• What is expected
Below is some data. Retype exactly the lines starting at the one with "Our target was" and ending at the one with "A model of the".

• Stored records
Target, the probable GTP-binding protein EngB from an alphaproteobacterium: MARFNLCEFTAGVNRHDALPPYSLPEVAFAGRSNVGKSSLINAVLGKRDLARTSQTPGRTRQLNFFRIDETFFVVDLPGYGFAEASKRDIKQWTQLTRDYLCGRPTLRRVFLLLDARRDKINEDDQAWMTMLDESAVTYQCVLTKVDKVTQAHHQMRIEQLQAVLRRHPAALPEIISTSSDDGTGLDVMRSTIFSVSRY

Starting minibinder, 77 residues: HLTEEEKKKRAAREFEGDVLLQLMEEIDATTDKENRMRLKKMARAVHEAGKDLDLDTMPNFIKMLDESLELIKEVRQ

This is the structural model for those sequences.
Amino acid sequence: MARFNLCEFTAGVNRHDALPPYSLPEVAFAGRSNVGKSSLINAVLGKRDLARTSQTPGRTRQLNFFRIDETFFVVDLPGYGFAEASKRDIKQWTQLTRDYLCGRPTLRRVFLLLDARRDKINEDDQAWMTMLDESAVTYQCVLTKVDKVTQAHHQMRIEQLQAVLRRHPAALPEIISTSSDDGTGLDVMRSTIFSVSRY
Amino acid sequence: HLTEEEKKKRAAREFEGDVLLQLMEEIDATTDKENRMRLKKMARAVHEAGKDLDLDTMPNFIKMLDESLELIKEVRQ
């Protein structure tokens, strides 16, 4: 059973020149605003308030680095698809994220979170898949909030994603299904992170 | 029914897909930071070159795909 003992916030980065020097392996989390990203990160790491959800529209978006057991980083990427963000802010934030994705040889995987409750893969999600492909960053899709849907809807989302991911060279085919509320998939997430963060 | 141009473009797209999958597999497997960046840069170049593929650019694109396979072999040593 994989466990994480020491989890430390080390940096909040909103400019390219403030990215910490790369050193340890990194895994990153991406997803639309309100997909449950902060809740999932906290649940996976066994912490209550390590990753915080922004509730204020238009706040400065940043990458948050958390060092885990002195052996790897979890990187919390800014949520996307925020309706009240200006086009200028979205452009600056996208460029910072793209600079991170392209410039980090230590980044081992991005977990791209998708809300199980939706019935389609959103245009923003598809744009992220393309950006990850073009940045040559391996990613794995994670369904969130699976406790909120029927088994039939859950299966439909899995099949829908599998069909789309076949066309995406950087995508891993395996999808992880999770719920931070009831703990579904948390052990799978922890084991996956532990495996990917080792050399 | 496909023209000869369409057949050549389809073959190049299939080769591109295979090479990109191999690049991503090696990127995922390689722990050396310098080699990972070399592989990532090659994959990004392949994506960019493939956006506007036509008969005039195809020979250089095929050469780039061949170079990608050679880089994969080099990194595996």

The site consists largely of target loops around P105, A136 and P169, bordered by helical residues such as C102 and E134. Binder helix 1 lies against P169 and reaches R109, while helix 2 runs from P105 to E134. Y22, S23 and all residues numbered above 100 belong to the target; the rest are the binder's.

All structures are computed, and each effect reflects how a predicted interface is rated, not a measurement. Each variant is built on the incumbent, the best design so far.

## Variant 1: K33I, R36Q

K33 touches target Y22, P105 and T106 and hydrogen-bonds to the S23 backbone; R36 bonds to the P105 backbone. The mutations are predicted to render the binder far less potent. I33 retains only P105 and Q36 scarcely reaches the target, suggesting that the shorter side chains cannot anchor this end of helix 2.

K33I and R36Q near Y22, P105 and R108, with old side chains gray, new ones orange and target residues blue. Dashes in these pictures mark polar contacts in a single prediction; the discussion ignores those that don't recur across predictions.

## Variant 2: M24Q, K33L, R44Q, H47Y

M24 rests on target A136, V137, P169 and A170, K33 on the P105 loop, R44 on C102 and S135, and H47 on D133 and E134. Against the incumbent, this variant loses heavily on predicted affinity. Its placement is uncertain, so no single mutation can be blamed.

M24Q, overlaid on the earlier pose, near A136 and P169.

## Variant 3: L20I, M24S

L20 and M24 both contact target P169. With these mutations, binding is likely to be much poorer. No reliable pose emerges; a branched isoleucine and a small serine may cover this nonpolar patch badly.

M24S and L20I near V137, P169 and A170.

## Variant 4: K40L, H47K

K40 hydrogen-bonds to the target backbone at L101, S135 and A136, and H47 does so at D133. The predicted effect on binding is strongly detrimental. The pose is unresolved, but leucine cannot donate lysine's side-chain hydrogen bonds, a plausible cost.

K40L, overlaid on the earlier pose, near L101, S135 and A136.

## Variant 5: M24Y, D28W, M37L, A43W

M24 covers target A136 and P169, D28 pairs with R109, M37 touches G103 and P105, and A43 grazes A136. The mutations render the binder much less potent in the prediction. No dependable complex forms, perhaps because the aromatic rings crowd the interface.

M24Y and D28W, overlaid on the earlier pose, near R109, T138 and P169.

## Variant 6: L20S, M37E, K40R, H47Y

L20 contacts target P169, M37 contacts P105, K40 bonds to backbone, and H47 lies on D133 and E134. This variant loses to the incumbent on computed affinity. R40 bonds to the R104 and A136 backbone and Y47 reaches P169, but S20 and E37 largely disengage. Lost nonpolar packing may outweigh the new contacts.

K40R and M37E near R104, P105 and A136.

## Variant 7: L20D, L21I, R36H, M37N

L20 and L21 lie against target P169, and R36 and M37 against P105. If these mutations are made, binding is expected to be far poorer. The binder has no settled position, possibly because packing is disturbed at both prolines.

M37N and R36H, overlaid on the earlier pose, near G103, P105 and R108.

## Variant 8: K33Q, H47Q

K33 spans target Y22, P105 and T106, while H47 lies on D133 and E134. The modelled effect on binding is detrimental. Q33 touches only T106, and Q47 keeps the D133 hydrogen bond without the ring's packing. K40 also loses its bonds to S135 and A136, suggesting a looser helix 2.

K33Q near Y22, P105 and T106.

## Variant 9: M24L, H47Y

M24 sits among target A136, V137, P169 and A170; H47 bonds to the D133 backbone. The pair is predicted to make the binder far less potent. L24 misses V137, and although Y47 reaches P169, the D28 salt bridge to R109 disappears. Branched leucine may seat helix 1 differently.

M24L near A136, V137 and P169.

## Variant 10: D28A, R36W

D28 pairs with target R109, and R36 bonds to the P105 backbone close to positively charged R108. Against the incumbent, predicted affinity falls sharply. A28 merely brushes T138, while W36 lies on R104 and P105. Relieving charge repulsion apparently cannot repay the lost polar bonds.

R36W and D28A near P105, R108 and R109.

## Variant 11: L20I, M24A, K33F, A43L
--
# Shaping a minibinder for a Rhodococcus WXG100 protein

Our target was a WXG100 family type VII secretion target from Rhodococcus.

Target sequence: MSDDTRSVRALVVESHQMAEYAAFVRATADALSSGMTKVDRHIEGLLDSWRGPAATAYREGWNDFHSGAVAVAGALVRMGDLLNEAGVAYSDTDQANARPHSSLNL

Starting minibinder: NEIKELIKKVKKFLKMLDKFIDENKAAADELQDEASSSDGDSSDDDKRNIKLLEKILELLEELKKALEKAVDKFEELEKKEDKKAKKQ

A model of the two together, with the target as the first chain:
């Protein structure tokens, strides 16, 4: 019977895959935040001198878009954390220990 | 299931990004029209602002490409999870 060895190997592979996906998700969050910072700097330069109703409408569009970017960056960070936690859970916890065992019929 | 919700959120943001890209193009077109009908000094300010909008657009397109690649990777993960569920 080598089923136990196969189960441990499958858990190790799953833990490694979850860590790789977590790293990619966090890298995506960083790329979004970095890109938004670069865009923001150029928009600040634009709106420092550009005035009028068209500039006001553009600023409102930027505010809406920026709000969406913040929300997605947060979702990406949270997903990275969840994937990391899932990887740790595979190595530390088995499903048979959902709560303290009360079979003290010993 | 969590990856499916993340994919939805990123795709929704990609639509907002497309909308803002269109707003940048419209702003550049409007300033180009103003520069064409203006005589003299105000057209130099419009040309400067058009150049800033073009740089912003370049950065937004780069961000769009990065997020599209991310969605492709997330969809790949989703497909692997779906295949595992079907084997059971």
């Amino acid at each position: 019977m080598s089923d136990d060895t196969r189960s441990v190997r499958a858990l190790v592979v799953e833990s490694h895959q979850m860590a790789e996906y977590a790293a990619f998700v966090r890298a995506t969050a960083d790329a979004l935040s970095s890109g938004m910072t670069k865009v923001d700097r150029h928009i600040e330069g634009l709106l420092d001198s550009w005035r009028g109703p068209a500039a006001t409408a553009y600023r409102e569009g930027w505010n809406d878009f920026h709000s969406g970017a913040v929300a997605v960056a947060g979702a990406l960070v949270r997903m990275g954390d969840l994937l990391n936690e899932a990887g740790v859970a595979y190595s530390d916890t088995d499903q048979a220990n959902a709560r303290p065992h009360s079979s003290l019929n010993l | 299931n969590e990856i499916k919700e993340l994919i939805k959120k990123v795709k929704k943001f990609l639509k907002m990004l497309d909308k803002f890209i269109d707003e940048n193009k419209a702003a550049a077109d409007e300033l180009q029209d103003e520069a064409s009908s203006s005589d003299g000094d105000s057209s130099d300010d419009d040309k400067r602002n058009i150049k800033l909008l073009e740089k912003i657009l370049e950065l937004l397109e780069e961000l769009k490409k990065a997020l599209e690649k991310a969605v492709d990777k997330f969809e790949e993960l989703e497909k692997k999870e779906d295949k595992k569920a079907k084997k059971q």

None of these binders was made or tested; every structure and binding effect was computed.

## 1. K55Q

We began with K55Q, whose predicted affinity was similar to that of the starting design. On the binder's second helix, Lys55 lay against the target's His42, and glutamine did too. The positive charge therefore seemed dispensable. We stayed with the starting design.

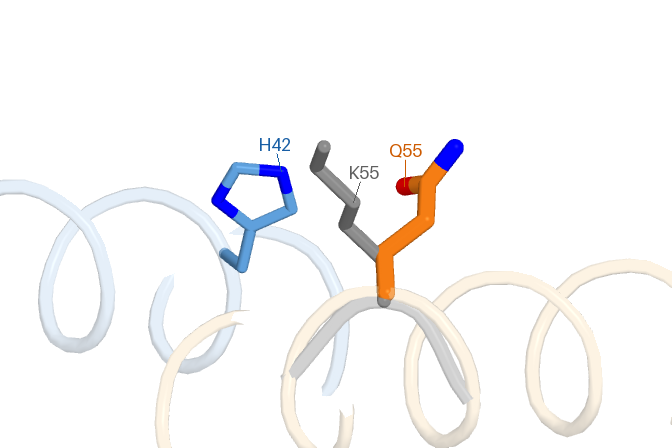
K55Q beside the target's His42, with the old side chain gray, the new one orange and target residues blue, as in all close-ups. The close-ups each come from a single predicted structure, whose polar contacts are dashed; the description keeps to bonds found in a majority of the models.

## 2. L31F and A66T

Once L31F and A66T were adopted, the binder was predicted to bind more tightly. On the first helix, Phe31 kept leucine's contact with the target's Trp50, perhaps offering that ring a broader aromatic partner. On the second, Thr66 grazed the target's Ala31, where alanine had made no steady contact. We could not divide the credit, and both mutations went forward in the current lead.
--
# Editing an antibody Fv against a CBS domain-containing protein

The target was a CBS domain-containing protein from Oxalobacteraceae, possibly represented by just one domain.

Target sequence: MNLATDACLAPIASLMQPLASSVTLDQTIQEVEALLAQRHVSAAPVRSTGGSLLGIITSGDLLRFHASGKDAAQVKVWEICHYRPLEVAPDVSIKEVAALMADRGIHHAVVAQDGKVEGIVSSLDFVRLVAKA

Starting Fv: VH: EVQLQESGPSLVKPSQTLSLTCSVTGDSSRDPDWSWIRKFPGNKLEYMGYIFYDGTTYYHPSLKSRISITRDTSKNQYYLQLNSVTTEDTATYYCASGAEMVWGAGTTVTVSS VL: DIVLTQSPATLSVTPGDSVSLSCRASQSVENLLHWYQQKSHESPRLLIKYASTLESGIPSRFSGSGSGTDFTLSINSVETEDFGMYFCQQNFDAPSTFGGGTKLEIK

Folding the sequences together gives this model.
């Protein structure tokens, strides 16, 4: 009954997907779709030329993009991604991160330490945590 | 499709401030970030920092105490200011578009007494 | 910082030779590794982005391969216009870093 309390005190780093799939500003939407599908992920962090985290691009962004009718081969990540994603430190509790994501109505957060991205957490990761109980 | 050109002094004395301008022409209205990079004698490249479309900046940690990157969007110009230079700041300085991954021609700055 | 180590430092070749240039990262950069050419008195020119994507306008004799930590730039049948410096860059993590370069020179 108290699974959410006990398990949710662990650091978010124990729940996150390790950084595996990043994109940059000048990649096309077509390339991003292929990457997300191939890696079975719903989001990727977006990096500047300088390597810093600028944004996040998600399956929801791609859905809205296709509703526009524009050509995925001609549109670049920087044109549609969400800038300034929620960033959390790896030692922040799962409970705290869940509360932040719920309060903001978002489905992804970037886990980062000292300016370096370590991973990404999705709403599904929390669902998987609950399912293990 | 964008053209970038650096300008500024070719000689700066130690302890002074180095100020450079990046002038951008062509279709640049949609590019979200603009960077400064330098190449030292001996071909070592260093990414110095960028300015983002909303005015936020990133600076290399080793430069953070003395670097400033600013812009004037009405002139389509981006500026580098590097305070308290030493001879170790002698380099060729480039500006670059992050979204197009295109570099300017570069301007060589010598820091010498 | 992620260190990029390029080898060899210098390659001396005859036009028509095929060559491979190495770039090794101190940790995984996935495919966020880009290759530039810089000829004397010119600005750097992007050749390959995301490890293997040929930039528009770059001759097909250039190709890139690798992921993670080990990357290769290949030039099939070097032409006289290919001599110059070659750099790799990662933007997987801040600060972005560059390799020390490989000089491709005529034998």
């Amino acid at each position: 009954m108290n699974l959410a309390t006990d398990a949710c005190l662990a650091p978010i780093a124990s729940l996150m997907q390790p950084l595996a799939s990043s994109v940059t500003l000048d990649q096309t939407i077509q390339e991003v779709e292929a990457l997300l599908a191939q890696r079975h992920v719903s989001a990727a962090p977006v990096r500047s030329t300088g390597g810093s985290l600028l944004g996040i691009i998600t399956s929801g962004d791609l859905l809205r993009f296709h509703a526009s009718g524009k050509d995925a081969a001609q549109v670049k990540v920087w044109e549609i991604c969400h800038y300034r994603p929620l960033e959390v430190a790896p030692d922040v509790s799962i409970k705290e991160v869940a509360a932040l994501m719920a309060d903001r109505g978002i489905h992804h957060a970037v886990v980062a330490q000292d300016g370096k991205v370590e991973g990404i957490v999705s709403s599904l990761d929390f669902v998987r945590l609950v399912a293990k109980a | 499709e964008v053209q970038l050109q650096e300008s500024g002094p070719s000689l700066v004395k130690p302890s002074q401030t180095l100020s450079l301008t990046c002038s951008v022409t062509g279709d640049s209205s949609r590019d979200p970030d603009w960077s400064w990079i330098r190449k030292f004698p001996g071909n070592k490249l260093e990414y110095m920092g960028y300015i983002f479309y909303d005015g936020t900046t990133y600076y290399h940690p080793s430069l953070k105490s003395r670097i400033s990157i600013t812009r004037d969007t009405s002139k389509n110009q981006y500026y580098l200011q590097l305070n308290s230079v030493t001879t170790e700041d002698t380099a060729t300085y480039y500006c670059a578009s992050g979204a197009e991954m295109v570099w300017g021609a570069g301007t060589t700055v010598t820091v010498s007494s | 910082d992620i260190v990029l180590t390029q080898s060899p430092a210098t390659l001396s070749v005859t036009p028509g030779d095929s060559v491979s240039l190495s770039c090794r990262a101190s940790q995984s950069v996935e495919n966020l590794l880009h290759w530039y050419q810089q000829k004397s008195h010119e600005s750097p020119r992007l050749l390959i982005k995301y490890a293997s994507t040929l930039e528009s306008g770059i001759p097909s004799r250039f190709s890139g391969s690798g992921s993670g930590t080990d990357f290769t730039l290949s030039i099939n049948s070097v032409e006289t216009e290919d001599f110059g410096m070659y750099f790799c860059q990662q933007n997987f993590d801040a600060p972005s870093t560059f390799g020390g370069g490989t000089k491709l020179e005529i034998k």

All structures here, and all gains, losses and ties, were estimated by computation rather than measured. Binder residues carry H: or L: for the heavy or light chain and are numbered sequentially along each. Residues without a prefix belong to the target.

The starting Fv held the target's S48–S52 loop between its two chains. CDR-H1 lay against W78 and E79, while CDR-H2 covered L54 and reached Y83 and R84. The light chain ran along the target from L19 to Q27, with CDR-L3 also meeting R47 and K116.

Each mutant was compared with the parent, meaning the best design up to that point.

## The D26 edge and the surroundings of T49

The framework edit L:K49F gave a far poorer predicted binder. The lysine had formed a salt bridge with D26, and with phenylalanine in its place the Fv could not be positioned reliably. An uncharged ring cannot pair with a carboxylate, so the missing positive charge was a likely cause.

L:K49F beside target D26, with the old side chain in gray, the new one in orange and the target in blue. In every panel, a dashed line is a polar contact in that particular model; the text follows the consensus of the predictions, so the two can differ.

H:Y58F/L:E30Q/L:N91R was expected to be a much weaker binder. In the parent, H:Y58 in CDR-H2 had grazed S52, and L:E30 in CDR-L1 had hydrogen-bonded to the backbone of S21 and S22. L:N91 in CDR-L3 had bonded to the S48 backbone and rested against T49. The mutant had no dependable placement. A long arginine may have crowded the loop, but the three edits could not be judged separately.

• Result of this exercise
Our target was a WXG100 family type VII secretion target from Rhodococcus.

Target sequence: MSDDTRSVRALVVESHQMAEYAAFVRATADALSSGMTKVDRHIEGLLDSWRGPAATAYREGWNDFHSGAVAVAGALVRMGDLLNEAGVAYSDTDQANARPHSSLNL

Starting minibinder: NEIKELIKKVKKFLKMLDKFIDENKAAADELQDEASSSDGDSSDDDKRNIKLLEKILELLEELKKALEKAVDKFEELEKKEDKKAKKQ

A model of the two together, with the target as the first chain:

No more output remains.